Within just 30 minutes, buyers in the grain market stepped in and eliminated the build-up of sellers. There was an ask pool of more than 40,000 for soybeans. The ask pool was eliminated so that both corn and soybeans have begun trading again. This is fairly common. I have even seen days in which some grains reached both their limit up and limit down prices on the same day! Anything can happen!

Corn and Soybeans Limit Down

Guided lower by the collapse in crude oil prices, corn and soybean prices have both reached limit down today. Both show solid volume in the ask pool, also. What an amazing day!

Crude Tosses the Stock Market a Bone

Stock markets have gotten their second wind today as the price of crude oil has suddenly plunged more than $5/barrel, briefly dipping below $120/barrel. The Dow momentarily moved into positive territory for the day.

If crude oil continues to drop, it will likely create a stock market rally and possibly bring the U.S. economy back from the brink of a recession.
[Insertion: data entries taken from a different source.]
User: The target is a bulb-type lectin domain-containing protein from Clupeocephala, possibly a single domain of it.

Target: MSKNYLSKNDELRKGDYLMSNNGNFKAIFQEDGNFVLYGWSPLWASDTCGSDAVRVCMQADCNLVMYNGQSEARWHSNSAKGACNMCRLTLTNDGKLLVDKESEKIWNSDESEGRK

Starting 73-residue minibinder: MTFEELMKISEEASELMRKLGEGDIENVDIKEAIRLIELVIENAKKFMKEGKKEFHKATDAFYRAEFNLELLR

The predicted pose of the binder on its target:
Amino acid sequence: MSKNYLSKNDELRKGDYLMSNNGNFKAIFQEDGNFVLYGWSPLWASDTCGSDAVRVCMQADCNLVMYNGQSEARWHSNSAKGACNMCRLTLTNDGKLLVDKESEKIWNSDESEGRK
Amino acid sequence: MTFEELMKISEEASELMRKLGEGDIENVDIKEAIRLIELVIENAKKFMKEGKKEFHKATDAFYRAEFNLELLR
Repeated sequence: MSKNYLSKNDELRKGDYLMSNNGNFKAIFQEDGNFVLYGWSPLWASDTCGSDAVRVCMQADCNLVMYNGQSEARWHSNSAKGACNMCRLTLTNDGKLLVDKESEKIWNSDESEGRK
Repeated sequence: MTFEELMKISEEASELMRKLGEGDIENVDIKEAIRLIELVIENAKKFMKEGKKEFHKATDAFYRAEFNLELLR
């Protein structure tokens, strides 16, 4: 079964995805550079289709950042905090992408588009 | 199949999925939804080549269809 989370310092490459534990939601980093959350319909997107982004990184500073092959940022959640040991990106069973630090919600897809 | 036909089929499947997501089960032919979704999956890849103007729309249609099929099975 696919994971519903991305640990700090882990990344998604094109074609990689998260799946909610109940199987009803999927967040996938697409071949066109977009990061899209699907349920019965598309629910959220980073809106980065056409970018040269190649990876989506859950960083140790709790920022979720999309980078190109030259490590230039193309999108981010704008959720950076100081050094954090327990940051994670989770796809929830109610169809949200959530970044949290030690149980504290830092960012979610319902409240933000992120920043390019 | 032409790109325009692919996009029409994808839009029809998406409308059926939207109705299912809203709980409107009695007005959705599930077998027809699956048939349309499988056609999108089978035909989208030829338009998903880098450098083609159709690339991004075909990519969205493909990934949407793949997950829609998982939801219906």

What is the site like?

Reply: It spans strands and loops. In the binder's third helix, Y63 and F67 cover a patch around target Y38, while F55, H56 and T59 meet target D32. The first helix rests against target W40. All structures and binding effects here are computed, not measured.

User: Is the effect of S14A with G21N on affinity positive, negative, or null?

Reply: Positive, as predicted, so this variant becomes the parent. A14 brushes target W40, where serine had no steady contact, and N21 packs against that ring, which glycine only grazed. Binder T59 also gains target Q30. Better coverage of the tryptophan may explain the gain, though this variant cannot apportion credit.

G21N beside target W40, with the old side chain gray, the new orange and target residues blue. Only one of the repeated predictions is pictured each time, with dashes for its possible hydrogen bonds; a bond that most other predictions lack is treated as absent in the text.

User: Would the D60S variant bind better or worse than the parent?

However, with a recovery, the global supply shortfall in oil will eventually lead crude and other commodity prices to rebound just as rapidly as they fell.
Last night, when crude oil rose $1 at the open in the face of Edouard, but then didn't move higher, it appeared to me that this was a sign of crude oil weakness. In a downtrend, even bullish news is often quickly dismissed, and this was a good example of that phenomenon manifesting itself. Instead of prices rallying higher, traders will use these events as opportunities to enter the downtrend and sell into the rallies. I think that's what we're seeing today. All of the news was bullish, but traders have used it as an opportunity to sell the market instead.

There may be even more bearish news ahead for the price of crude oil. Negotiators announced this morning that they may be close to a break-through in negotiations that could bring peace to Nigeria, and restore 1,000,000 barrels a day to the world crude oil market. If that occurs, we could soon see crude oil prices well below $100.

More Commodity Weakness

Commodity prices are showing some signs this morning of a possible renewed break-out to the downside. The Dow Jones AIG Commodity Index has struck a new low this morning for this correction, suggesting more downside risk.